The PACAP is a widely expressed pleiotropic peptide. It is involved in reproductive function and affects the hypothalamus‐pituitary system. This review summarized the roles of PACAP in the hypothalamus‐pituitary system and reproductive function, focusing on experiments using cell models (Figure 1). Regarding gonadotropin production, GnRH is the major regulator, but PACAP also increases the expression of the gonadotropin subunit gene and further stimulates GnRH receptor expression in gonadotrophs. The PACAP is also a prolactin synthesis‐stimulating factor and the presence of PAC1R itself promotes TRH‐induced prolactin production in lactotrophs. In the GnRH‐producing neurons, PACAP is involved in GnRH receptor expression. It is suggested that PACAP not only acts directly in each hormone‐producing cell, but also influences the production of each hormone by regulating the expression of its own receptors or those of other hormones.

Figure 1

Schematic summary of the role of pituitary adenylate cyclase‐activating polypeptide (PACAP) in reproductive function regulation in the hypothalamus‐pituitary system. The PACAP is not only released from the hypothalamus but also expresses in gonadotrophs and folliculostellate cells in the anterior pituitary gland, in which PACAP type1 receptors (PAC1R) exist in the gonadotrophs and PACAP increases the expression of the gonadotropin α‐, luteinizing hormone (LH)β‐, and follicle‐stimulating hormone (FSH) β‐subunits. The PACAP increases the expression of the gonadotropin‐releasing hormone (GnRH) receptor (GnRHR) and its own PAC1R in the gonadotrophs.
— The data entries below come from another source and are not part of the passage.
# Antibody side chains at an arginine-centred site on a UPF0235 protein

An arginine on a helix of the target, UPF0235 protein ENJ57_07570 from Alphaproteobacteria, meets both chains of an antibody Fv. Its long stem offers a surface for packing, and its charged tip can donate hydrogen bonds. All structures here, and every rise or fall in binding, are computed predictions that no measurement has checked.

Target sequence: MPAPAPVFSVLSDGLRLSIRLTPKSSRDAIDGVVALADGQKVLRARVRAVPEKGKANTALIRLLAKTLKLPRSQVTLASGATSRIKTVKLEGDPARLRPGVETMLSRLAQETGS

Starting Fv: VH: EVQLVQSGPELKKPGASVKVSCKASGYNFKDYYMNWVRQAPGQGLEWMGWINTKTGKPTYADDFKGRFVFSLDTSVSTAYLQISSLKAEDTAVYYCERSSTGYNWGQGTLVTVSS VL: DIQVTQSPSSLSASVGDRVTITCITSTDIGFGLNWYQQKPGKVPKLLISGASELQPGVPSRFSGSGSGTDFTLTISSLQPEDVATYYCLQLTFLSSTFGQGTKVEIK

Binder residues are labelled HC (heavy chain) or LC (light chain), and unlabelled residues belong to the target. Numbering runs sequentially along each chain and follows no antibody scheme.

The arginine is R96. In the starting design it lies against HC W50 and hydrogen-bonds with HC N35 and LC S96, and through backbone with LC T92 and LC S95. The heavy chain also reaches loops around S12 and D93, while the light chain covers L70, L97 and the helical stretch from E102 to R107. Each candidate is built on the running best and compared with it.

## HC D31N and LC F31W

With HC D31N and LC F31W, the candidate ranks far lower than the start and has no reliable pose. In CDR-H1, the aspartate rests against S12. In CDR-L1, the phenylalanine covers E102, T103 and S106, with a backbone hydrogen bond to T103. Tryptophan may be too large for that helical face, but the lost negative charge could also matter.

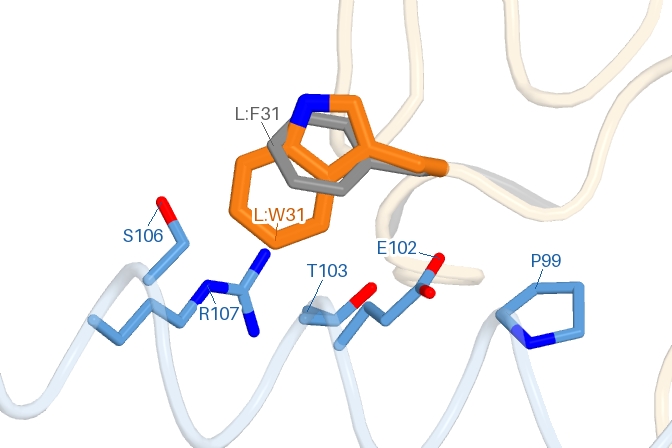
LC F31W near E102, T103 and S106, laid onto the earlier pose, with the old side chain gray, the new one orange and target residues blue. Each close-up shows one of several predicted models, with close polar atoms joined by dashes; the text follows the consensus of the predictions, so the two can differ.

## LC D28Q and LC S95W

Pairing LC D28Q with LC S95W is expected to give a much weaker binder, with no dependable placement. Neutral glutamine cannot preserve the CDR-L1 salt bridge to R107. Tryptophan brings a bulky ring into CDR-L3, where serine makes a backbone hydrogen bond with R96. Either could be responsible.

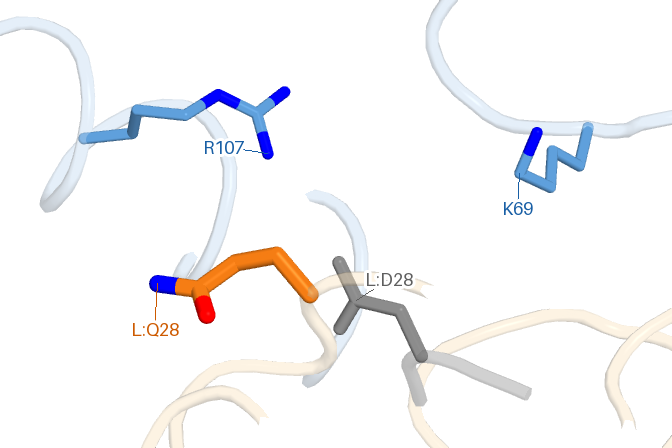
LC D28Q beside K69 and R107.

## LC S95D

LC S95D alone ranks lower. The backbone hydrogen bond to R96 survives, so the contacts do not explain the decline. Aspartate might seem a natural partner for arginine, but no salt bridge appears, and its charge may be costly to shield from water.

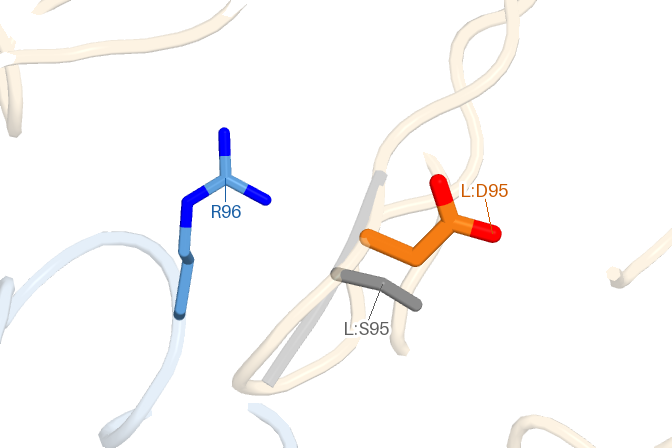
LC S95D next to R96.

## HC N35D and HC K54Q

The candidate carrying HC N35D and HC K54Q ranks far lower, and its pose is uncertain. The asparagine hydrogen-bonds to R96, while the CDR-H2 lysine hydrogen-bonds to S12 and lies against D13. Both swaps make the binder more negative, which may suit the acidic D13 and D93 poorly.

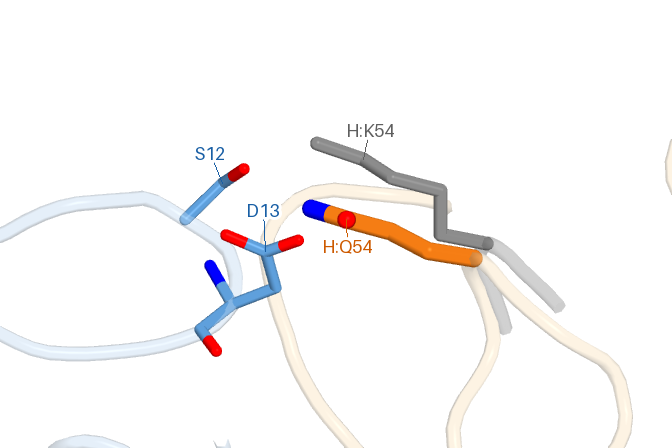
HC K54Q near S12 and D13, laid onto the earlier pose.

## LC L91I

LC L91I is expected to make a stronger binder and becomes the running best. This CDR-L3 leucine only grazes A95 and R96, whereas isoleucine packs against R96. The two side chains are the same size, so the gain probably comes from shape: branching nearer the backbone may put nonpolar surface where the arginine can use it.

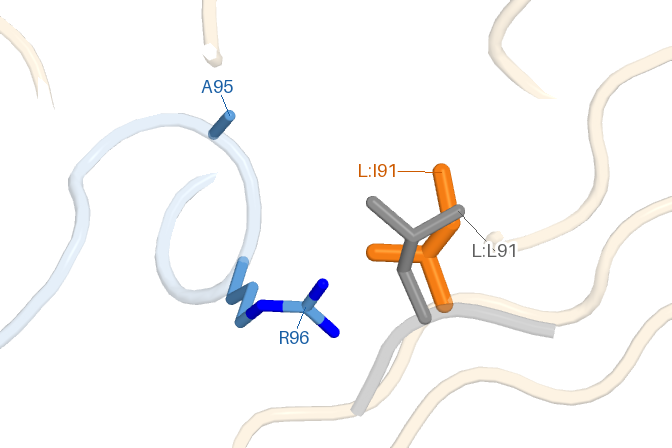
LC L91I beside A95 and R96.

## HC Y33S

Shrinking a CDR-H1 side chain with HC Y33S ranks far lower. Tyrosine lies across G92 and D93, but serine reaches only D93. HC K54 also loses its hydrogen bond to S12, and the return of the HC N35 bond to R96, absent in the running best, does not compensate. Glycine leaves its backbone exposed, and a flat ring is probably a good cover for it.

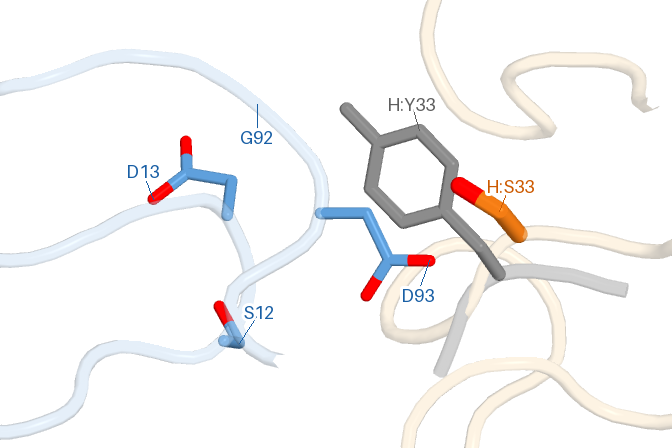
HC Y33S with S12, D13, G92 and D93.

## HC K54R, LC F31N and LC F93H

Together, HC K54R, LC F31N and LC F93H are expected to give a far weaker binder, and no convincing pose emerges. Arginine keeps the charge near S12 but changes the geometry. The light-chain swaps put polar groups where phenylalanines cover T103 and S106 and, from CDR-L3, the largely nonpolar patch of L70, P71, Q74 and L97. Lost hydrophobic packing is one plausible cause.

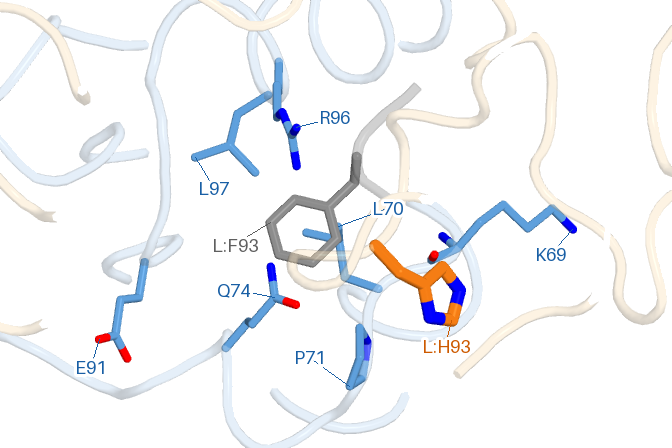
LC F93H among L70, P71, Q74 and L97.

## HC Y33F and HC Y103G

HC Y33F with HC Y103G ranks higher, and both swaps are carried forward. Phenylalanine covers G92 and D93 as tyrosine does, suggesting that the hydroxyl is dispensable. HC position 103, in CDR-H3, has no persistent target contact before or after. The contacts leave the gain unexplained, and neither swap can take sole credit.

The PAC1R receptor is also present in the lactotrophs and PACAP increases the expression of prolactin and PAC1R. In addition, PACAP enhances thyrotropin‐releasing hormone receptor (TRHR)‐induced prolactin production. In the hypothalamus, both PACAP and kisspeptin increase GnRHR expression. The GnRHR expression by kisspeptin stimulation is potentiated in the presence of PACAP

DISCLOSURES

Conflict of interest: The authors declare no conflict of interest. Human Rights Statement and Animal studies: This study has been approved by a suitably constituted Ethics Committee. This article does not contain any studies with human and animal participants that have been performed by the any of the authors.